**Work required**
Below are the entries; count the lines in them that contain the word "predictions" and give only the number.

**Data in this exercise**
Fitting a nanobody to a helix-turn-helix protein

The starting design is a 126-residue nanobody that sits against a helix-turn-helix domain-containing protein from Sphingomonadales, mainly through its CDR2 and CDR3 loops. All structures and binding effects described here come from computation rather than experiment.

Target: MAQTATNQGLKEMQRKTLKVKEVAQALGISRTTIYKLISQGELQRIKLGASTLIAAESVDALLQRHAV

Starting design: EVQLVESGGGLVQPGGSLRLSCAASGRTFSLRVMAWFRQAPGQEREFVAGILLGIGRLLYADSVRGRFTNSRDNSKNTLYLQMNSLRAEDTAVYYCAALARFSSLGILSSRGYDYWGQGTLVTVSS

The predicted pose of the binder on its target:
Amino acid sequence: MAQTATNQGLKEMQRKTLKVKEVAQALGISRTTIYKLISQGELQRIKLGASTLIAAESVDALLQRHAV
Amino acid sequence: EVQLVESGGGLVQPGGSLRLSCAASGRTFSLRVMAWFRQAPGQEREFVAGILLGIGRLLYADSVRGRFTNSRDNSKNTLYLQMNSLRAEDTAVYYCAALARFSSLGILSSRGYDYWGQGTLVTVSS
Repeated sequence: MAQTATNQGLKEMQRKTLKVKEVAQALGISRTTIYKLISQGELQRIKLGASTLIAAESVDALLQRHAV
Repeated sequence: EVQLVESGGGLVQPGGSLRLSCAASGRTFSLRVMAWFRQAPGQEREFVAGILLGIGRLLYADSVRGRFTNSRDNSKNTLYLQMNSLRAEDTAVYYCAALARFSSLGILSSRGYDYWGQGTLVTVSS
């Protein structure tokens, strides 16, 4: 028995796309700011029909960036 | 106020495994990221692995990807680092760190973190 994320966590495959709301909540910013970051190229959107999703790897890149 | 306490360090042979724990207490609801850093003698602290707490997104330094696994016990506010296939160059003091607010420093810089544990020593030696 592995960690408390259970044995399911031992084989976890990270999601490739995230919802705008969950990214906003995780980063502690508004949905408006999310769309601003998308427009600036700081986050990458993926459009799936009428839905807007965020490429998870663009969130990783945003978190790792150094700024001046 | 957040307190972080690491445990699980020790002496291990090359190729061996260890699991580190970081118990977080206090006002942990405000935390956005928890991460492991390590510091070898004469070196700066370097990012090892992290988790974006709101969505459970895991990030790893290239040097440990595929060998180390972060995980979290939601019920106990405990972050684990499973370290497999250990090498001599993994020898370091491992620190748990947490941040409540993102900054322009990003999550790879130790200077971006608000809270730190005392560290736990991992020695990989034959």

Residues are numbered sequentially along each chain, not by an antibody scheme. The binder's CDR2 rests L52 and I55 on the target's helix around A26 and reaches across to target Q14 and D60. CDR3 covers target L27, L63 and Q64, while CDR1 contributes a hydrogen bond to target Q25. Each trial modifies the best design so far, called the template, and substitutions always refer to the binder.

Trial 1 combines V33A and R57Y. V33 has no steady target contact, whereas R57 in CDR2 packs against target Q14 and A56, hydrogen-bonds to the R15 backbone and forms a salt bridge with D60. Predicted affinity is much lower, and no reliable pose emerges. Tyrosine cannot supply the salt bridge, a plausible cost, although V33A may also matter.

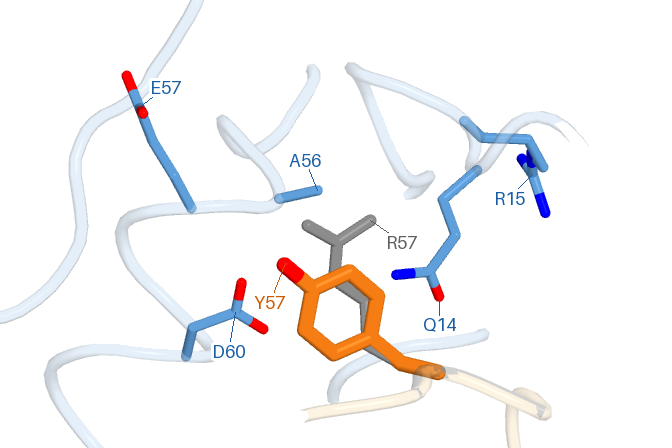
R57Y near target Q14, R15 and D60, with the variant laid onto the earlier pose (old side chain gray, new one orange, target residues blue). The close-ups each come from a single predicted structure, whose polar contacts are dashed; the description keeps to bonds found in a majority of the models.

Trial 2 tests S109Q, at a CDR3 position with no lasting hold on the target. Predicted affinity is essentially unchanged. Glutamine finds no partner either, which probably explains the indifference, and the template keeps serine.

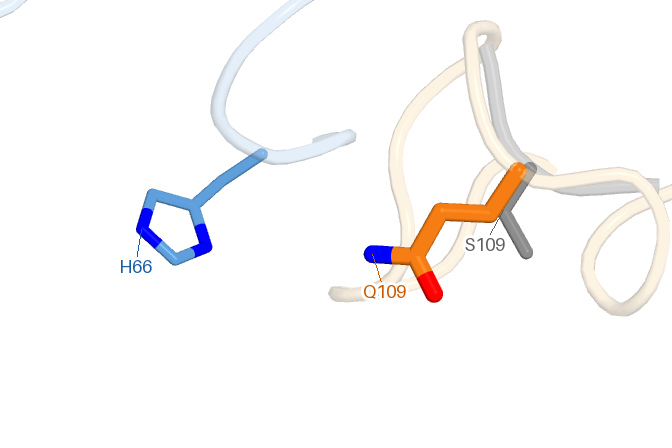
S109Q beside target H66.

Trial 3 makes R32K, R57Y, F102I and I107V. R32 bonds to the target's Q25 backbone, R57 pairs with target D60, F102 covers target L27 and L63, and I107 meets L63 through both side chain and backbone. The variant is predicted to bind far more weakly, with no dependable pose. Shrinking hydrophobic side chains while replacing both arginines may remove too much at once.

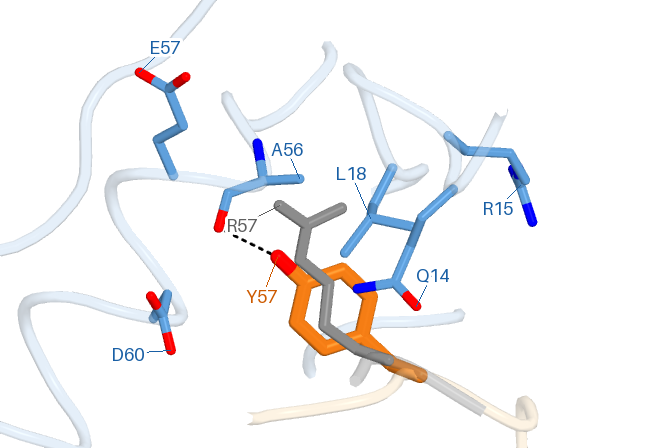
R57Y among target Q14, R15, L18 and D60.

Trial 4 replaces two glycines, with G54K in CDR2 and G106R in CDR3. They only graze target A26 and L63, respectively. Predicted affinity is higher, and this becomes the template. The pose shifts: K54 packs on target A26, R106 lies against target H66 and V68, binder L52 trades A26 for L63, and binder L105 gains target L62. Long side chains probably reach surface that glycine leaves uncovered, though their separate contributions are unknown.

---

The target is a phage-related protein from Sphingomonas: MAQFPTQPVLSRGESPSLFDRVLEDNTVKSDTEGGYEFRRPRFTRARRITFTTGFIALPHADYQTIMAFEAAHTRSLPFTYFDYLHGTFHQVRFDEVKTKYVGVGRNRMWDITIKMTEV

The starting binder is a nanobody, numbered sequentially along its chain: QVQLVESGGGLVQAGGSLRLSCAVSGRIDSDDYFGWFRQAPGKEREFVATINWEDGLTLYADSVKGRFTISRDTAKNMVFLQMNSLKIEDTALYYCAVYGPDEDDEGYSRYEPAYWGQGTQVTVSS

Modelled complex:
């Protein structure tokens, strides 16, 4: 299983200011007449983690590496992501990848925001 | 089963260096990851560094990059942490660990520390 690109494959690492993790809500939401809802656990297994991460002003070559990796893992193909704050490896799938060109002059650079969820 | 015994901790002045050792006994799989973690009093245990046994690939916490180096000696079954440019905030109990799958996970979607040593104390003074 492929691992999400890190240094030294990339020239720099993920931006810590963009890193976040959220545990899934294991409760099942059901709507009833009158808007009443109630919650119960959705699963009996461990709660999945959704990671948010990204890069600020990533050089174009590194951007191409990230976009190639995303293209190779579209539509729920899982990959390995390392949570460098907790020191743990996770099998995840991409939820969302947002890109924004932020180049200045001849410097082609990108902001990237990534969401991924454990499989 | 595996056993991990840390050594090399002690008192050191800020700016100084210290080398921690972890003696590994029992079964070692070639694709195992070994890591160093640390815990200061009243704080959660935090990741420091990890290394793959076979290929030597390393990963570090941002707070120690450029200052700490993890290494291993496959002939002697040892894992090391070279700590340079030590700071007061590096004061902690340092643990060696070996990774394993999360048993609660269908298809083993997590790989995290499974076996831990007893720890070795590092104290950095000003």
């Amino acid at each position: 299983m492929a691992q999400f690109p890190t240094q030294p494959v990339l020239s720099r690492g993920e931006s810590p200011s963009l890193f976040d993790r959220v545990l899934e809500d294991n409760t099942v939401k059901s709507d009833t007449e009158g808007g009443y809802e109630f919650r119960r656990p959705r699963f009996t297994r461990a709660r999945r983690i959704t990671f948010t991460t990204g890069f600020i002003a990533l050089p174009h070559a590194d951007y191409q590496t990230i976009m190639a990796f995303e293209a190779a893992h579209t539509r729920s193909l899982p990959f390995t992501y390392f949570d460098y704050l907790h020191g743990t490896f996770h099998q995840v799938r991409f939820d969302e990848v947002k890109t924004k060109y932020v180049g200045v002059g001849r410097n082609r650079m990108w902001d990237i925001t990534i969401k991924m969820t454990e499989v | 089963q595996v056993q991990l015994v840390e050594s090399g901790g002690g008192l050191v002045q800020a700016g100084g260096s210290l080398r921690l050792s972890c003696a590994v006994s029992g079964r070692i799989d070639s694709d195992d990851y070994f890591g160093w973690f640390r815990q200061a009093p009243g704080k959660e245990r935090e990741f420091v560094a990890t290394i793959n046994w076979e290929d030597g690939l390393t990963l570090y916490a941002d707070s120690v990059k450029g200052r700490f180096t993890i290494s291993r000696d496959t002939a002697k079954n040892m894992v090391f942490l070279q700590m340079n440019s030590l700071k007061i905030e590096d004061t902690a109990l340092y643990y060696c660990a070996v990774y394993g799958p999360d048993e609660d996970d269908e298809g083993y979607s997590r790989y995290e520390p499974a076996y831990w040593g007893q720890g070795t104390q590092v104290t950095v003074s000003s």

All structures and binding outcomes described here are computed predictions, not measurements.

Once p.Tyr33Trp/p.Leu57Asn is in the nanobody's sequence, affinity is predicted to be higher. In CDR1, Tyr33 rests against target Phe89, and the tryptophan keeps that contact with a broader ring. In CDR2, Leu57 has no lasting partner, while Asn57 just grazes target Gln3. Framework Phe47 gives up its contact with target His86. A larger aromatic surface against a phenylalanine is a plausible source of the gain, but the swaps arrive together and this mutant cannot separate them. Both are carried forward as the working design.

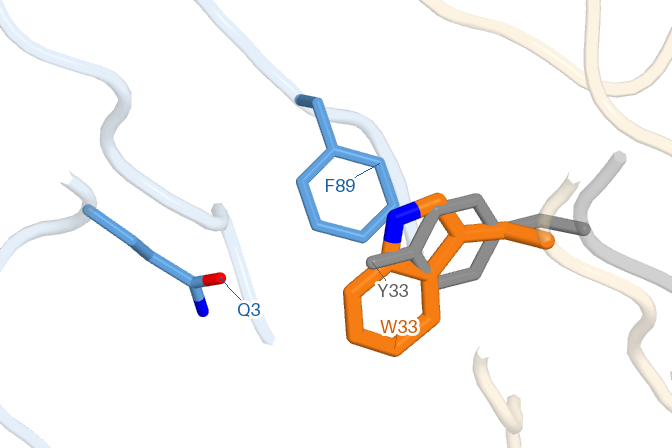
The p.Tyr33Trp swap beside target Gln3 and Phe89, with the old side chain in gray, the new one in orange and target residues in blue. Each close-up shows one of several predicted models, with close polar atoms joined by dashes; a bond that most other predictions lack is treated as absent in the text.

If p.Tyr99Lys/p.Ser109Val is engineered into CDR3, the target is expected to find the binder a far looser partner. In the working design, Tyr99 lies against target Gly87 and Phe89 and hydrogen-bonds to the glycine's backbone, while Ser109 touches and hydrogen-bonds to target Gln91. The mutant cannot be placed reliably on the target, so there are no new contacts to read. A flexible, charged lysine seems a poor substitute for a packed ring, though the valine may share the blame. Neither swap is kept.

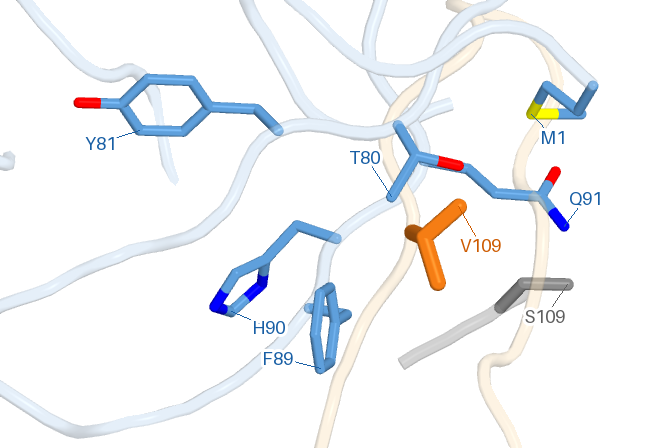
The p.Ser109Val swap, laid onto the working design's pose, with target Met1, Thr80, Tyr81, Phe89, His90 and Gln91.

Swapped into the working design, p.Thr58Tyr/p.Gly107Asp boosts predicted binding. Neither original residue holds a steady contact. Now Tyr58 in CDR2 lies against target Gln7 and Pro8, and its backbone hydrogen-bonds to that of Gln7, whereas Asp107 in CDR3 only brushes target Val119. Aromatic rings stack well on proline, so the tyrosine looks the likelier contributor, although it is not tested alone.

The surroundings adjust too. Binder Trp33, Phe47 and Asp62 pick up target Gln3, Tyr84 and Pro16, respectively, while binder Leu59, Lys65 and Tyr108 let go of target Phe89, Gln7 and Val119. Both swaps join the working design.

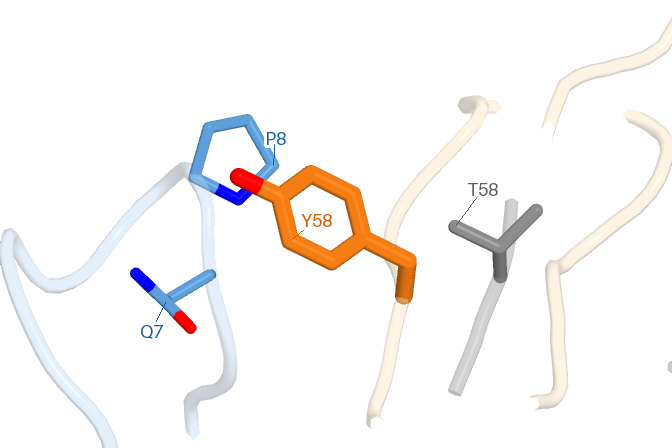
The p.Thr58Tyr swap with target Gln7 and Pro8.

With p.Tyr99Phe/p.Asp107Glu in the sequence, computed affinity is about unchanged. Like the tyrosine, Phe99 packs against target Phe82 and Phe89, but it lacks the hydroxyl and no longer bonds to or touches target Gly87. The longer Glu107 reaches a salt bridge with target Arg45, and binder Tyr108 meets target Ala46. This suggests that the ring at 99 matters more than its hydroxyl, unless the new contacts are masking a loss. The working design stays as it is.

**Exercise result**
2